EL BOMBASINI PATLATACAKTI


Aydın Emniyet Müdürlüğü İstihbarat Şubesi’nde görevli polis memuru, yöre kıyafeti giymiş bu iki yabancıdan şüphelendi. Çünkü 10 gün önce Yunanistan’dan bazı örgüt mensuplarının Türkiye’ye gireceklerine ilişkin bilgi alınmıştı. Dikkat çekmeden karı-koca görünümlü bu iki kişinin fotoğraflarını çekip Aydın’da bulunan şubeye telefon üzerinden ulaştırdı. Bu kişilerin İsmail Akkol ve Fadik Adıyaman olduğu değerlendirildi.
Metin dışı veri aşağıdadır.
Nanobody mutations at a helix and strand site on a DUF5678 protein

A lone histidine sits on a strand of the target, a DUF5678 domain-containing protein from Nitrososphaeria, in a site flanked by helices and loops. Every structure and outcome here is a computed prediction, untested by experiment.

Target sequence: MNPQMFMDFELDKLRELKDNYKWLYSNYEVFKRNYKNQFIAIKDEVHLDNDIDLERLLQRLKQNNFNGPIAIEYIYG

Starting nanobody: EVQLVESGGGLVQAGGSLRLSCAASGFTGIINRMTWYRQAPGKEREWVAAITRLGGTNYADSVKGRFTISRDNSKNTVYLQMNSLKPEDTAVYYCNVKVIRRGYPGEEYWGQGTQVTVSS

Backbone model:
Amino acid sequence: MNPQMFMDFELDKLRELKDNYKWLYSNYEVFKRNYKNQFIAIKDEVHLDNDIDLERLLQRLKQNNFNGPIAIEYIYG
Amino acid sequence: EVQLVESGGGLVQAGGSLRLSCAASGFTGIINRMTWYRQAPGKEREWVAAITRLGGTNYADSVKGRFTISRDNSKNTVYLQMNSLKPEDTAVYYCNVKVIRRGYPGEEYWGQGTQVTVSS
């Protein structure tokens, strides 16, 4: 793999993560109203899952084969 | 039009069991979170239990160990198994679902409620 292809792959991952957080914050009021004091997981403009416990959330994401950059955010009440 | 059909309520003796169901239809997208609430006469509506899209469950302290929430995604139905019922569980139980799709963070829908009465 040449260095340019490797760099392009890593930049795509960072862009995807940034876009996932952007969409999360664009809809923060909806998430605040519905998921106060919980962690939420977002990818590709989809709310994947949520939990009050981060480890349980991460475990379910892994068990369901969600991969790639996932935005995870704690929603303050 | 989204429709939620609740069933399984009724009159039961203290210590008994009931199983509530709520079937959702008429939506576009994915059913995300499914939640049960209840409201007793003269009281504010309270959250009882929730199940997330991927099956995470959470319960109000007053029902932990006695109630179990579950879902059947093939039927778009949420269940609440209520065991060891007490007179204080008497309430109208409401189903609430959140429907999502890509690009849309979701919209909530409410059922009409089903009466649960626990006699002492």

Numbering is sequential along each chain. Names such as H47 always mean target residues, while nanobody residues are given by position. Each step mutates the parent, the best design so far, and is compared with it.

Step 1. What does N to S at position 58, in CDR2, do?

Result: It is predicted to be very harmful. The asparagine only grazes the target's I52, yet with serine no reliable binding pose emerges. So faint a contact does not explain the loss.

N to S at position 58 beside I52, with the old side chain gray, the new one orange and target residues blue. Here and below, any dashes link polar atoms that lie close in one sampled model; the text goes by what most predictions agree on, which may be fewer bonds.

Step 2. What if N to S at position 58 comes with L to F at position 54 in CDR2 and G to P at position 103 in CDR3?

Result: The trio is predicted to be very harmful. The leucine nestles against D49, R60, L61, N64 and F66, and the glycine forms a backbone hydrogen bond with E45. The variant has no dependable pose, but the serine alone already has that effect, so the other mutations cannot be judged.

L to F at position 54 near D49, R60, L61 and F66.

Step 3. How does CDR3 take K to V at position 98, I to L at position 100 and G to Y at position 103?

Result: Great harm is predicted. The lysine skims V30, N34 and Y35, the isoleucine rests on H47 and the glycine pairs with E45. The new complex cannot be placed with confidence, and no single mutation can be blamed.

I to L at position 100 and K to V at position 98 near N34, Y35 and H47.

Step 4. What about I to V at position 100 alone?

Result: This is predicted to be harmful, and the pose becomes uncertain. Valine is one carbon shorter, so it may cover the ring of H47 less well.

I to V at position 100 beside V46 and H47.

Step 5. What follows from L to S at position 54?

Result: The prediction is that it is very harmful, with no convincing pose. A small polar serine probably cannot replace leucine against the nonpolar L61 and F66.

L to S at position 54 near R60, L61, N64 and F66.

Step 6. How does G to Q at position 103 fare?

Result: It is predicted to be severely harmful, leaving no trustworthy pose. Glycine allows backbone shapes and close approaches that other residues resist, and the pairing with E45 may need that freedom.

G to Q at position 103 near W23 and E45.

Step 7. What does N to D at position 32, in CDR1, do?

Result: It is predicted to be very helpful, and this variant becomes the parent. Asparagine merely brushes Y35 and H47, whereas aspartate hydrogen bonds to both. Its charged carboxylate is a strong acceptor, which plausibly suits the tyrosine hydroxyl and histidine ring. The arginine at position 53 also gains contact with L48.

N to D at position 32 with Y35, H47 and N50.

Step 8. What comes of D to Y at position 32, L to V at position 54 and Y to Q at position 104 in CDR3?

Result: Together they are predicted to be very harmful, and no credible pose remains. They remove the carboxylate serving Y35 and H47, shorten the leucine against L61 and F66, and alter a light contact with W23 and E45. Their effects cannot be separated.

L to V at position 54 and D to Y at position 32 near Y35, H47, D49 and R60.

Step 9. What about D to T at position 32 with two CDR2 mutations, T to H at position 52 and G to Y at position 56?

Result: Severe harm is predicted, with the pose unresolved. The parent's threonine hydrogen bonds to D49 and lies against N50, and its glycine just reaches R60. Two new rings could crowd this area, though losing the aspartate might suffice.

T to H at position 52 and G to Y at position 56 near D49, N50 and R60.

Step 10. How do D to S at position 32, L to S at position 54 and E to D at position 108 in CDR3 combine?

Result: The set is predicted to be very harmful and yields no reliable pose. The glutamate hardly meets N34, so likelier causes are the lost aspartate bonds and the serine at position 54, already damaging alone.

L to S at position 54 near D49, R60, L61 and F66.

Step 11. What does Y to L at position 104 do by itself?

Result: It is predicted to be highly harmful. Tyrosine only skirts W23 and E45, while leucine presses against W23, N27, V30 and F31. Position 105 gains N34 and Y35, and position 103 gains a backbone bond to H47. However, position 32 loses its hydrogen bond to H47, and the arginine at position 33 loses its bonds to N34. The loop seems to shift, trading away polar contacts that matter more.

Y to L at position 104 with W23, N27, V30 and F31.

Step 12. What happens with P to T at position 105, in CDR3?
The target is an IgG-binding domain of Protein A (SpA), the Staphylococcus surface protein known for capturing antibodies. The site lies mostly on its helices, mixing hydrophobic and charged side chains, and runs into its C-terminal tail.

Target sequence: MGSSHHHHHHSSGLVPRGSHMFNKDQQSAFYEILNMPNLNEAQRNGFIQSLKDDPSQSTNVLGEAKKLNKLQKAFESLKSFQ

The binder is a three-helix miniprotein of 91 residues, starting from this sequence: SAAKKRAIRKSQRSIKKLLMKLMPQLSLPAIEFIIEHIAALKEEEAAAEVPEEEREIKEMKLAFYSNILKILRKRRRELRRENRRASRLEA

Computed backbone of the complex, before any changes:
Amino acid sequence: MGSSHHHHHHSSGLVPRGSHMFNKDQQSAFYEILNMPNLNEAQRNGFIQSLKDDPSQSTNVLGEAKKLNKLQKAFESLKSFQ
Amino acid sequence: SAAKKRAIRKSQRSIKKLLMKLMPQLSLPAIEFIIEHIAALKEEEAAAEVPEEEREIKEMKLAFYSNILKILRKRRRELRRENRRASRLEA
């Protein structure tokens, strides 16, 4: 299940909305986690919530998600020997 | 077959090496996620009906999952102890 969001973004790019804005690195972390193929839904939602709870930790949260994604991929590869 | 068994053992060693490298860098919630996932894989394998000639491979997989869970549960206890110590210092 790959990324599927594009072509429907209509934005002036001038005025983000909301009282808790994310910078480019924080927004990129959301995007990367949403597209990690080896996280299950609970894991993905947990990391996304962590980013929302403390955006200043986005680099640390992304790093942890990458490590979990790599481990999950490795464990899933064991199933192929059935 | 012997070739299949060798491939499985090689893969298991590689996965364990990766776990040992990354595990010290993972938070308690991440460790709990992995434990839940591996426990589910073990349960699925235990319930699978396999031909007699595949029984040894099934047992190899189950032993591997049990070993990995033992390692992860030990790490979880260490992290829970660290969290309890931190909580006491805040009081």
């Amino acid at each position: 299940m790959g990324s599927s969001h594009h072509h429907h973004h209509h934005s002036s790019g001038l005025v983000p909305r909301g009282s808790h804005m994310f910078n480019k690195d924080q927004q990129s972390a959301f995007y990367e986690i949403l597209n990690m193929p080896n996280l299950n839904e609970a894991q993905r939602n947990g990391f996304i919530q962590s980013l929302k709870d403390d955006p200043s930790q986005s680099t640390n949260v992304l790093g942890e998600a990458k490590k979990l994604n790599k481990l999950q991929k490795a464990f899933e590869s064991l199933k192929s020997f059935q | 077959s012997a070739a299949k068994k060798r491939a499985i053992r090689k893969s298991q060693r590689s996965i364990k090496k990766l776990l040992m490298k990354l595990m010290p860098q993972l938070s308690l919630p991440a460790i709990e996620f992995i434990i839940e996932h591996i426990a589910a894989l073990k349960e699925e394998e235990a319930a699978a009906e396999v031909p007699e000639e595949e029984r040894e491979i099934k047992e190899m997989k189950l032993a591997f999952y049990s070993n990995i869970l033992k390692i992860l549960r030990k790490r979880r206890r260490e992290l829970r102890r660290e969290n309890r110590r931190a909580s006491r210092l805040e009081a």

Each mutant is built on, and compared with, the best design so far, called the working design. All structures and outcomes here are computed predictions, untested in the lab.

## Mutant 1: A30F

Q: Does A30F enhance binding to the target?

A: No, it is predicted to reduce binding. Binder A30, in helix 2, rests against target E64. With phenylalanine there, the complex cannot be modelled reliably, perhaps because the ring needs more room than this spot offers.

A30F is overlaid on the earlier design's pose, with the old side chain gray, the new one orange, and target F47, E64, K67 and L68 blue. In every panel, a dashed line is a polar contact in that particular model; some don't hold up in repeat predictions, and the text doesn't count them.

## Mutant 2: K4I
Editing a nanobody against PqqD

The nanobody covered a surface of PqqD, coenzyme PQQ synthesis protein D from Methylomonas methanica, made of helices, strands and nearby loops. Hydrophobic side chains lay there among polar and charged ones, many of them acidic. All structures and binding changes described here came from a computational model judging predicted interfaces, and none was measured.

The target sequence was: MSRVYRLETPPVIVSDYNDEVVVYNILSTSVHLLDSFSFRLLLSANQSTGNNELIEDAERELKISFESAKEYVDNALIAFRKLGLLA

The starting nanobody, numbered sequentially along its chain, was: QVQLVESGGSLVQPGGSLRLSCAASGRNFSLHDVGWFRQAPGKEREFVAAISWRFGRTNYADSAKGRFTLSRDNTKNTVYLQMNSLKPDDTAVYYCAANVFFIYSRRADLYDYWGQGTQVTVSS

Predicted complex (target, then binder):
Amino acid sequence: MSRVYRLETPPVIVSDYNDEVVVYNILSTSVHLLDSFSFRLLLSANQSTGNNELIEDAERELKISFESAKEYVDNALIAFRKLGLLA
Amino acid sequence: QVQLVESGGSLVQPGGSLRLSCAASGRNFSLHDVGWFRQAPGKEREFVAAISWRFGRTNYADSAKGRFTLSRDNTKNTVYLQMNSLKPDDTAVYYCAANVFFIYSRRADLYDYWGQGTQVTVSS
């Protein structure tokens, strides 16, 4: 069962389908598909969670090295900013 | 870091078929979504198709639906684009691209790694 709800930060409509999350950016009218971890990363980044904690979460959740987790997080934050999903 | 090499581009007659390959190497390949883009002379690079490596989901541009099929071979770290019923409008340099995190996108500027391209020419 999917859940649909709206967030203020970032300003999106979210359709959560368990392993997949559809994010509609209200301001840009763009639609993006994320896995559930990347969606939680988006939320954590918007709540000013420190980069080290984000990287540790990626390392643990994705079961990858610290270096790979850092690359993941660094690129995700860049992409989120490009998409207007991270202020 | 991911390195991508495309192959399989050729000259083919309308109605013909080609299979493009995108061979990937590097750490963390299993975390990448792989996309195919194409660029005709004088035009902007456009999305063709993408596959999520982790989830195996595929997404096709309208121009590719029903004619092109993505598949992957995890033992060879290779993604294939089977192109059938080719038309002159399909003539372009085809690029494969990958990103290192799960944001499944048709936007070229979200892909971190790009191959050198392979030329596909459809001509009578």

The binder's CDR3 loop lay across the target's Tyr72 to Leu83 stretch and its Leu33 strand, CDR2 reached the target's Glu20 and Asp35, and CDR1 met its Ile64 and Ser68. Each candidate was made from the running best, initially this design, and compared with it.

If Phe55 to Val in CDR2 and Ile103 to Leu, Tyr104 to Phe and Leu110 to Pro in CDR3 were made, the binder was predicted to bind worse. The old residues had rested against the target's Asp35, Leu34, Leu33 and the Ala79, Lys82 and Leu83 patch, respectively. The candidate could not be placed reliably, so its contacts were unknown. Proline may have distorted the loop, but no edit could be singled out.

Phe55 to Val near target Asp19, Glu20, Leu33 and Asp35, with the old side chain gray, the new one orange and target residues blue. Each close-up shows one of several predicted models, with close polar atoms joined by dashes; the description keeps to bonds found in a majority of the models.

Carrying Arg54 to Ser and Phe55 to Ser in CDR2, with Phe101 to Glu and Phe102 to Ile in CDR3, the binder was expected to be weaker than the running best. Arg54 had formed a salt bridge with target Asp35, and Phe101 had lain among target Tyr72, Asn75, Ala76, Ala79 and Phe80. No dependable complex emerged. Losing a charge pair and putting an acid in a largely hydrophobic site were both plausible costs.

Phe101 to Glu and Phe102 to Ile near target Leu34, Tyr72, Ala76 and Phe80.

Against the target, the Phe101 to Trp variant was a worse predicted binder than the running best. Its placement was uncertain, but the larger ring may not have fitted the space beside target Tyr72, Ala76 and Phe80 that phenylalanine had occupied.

Aydın Emniyet Müdürü Halis Böğürcü operasyonu yönetiyordu. Akkol’un etraflarında sivil polislerden ilk halka oluşturulurken, bunu resmi görevliler halkası izledi. Artık her an her şey olabilirdi.
Onlar otobüsün 25 ve 26 numaralı koltuklarIna oturduklarında, 4 sivil polis de arkalarındaydı. Birden harekete geçtiler, “Kimlikler lütfen” dediklerinde, İsmail Akkol, önündeki çantadan el bombasının pimini çekmek üzereydi. Açıkçası otobüs yolcuları da büyük bir faciadan kurtulmuş, polis seri hareket ederek Akkol’un pimi çekmesine fırsat vermemişti.
Merak edilen, bağlantılarını belirlemek için polisin niçin Akkol ve Adıyaman’ı Eskişehir’e kadar takip etmemesiydi. Bunu Emniyet yetkililerine sordum, “Yakalamayıp takibe bırakmak demek olacaklara ortak olmak demektir. Polislerimiz ölümüne bir mücadeleden sonra bu kişileri etkisiz hale getirdi. Çantalarının boş olmadığını düşünüyorduk” dedi.

“HEDEFİMİZ ÇOK BÜYÜKTÜ”


Aydın Emniyet Müdürlüğü’nde, Sabancı suikastıyla ilgili Mustafa Duyar’ın söyledikleri hatırlatılınca, Akkol, “Söyledikleri yalandı” demekle yetiniyor. Sohbette bazı şeyler anlatıyor ama iş sözlerinin ifadeye geçirilmesine gelince, “susma hakkını kullanacağını” belirtiyor. Yine sohbette şunları anlatıyordu:
“Şunu bilin ki, hedefimiz çok büyüktü. Dünya çapında bir eylem yapmak için Yunanistan’dan geldim. Bize yakışan bu büyük eylemi gerçekleştirmek için örgüt talimatıyla Türkiye’ye geldim. Nasıl yakalandığıma hâlâ şaşırıyorum.”
İsmail Akkol’un bu sözleri de ifade tutanağına geçmedi ama MİT, sol bir örgütün ülkemizdeki bazı yöneticilere suikast yapacağı konusunda ilgili birimleri uyardı. Bu uyarılar gerçekten öyle olacağı için mi yoksa taktik gereği mi doğrusu pek bilinmiyor.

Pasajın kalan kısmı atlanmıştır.